Find the line with "Step 2, R58F, replaces" in the records below. Output exactly from there until after the line with "R58F beside target D22 and R25.", without pictures.

--*--

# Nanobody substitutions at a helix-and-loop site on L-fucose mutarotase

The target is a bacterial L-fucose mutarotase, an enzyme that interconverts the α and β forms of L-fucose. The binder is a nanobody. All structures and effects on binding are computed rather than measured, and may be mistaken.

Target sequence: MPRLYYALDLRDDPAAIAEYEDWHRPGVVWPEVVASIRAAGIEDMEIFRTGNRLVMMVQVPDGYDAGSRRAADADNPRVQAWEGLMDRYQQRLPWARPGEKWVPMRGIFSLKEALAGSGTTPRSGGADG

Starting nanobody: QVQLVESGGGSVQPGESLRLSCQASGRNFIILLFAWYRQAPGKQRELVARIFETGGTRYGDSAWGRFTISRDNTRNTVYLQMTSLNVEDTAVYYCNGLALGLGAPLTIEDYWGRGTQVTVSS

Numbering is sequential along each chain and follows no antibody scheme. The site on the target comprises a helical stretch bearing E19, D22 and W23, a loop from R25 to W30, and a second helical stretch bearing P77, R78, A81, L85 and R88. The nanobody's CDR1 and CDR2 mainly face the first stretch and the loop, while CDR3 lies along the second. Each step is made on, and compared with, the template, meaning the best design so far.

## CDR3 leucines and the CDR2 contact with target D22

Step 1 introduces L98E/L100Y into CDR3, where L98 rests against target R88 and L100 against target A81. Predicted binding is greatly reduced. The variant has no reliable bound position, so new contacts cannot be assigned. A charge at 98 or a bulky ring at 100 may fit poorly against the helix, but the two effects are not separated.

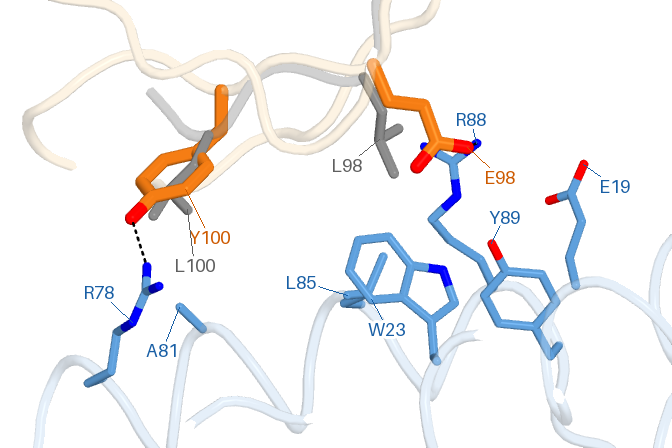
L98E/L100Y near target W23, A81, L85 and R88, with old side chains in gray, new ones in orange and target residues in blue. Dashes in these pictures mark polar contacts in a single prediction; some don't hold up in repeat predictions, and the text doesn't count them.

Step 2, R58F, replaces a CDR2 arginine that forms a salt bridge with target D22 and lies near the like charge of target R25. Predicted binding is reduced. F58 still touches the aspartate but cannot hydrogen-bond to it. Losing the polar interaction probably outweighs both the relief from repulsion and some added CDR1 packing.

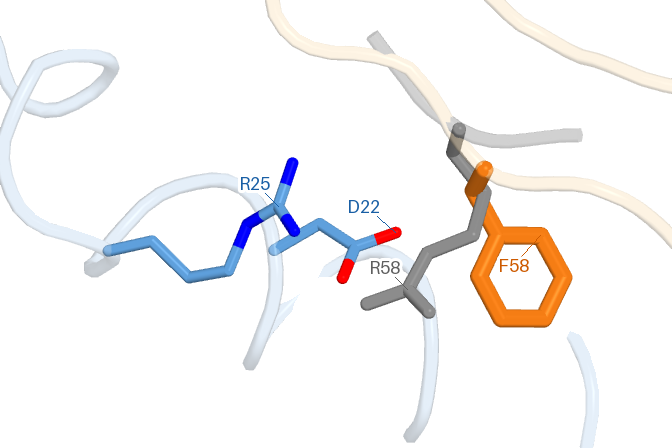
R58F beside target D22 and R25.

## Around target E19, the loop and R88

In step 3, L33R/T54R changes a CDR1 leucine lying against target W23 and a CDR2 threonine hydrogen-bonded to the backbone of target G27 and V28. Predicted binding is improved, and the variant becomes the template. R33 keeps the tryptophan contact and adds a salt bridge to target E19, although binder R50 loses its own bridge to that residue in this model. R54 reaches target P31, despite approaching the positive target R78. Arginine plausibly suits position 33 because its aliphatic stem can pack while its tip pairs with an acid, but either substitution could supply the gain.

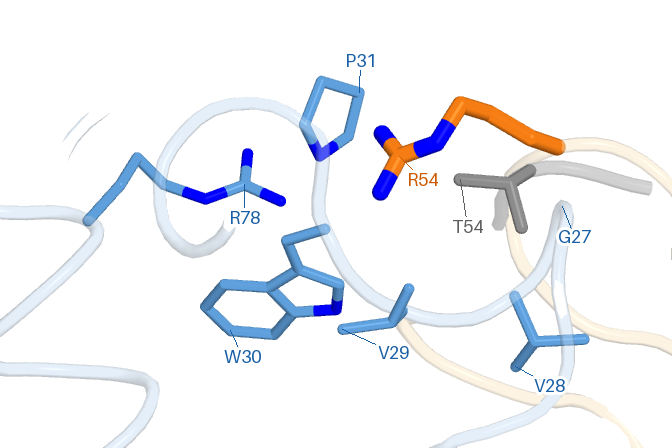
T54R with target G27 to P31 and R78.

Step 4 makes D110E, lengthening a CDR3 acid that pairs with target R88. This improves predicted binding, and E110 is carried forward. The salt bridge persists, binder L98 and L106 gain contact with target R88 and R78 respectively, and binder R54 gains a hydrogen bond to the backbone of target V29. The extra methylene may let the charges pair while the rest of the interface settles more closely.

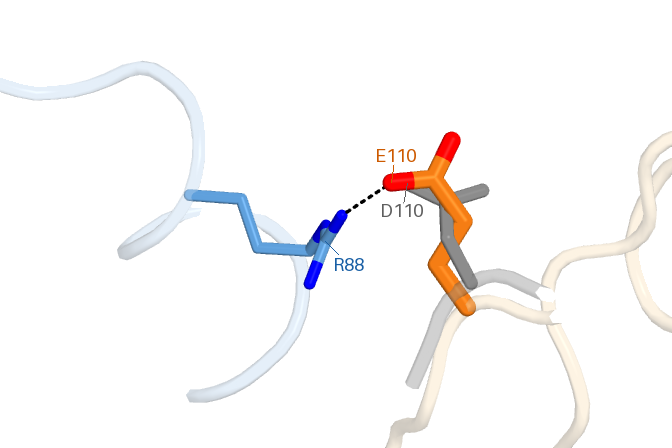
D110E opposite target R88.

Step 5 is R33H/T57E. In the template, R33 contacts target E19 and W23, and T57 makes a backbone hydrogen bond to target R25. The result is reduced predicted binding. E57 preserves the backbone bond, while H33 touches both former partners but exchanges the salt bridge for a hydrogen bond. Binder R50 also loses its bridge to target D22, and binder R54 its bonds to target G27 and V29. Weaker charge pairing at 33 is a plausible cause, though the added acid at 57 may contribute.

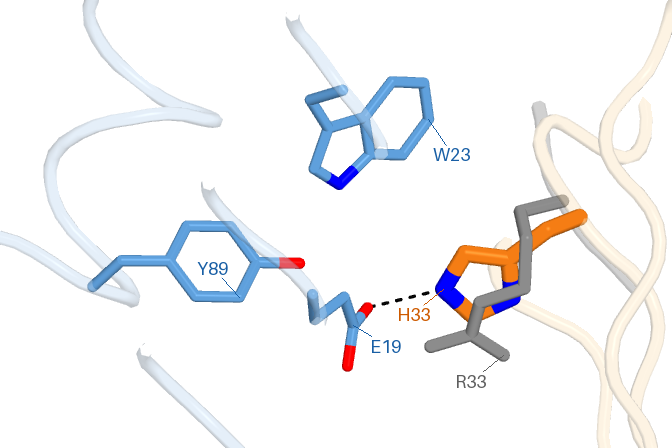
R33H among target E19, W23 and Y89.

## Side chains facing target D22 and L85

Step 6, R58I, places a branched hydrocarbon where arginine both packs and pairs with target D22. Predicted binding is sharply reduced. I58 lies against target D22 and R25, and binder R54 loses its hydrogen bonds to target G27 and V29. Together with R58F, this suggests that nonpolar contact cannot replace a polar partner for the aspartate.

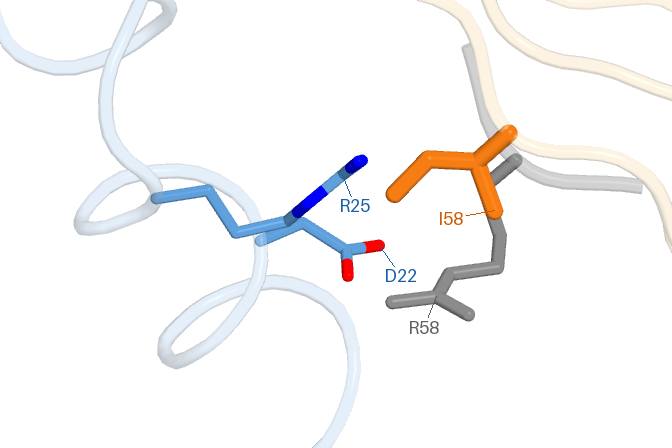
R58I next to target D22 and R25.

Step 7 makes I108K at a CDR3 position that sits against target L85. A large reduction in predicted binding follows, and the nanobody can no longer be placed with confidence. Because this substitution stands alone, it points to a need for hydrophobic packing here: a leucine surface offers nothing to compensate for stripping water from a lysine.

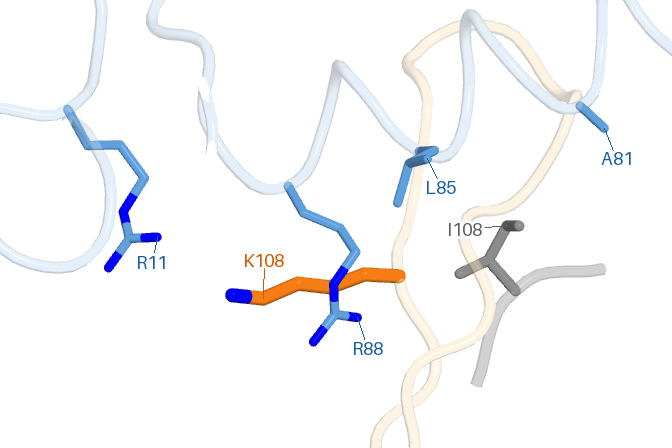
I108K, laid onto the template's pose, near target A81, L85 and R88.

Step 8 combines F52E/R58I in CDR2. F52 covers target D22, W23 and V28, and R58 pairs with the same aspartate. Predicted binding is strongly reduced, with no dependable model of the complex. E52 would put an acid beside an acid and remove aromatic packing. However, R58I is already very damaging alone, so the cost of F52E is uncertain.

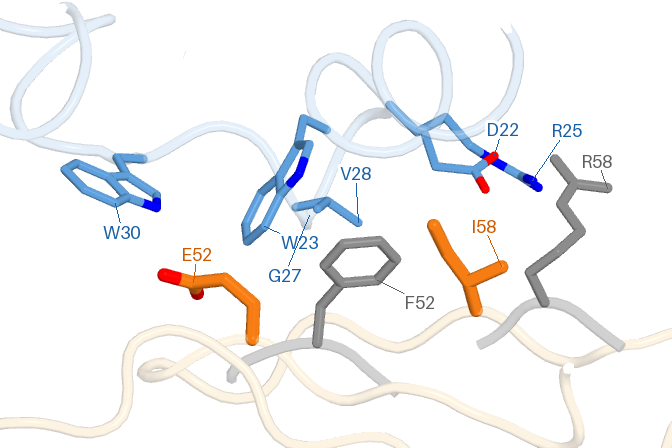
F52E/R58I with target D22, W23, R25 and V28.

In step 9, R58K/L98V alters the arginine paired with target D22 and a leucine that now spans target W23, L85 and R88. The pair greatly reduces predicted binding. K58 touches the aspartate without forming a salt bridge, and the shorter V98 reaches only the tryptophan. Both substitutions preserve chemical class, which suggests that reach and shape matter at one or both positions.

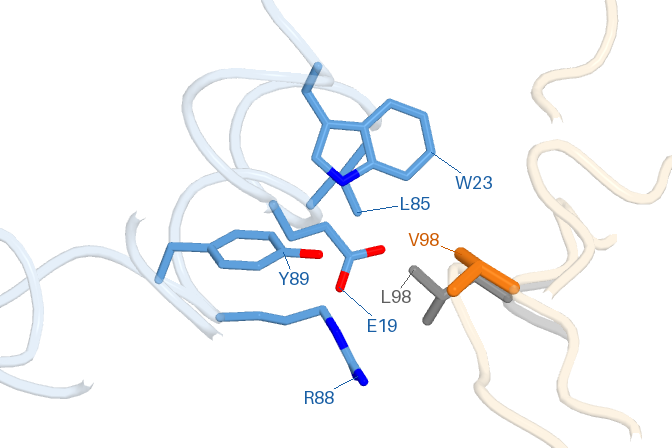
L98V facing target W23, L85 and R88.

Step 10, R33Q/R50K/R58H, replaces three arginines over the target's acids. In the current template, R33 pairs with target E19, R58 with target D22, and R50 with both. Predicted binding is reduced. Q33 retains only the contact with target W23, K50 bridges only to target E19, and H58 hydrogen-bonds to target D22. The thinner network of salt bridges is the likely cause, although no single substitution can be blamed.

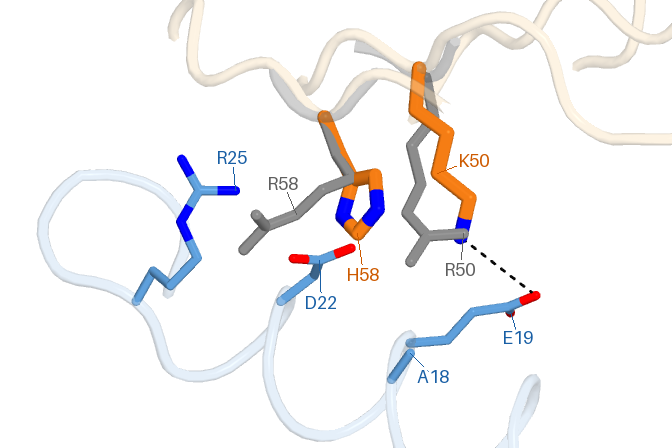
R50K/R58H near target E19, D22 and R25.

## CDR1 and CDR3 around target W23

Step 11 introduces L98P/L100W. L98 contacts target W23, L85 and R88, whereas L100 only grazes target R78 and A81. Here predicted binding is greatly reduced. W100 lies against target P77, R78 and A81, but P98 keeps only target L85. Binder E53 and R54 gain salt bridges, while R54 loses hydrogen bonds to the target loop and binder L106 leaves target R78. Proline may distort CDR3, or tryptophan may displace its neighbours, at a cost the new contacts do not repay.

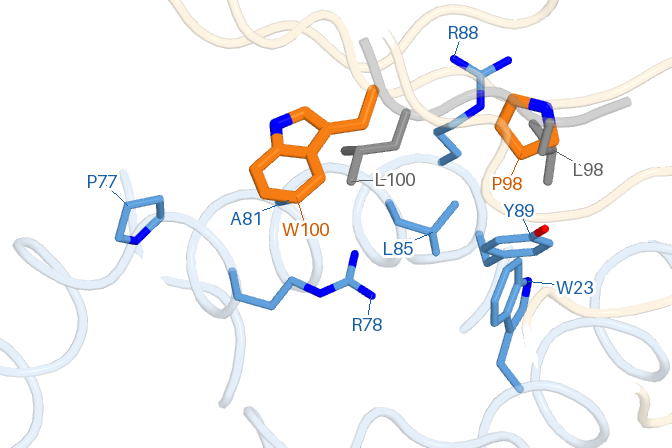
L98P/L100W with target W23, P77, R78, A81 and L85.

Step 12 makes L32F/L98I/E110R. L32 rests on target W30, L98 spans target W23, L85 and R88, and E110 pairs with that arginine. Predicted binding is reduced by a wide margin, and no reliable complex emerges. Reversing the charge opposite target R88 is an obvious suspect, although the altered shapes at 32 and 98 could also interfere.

--*--

Written answer:
Step 2, R58F, replaces a CDR2 arginine that forms a salt bridge with target D22 and lies near the like charge of target R25. Predicted binding is reduced. F58 still touches the aspartate but cannot hydrogen-bond to it. Losing the polar interaction probably outweighs both the relief from repulsion and some added CDR1 packing.

R58F beside target D22 and R25.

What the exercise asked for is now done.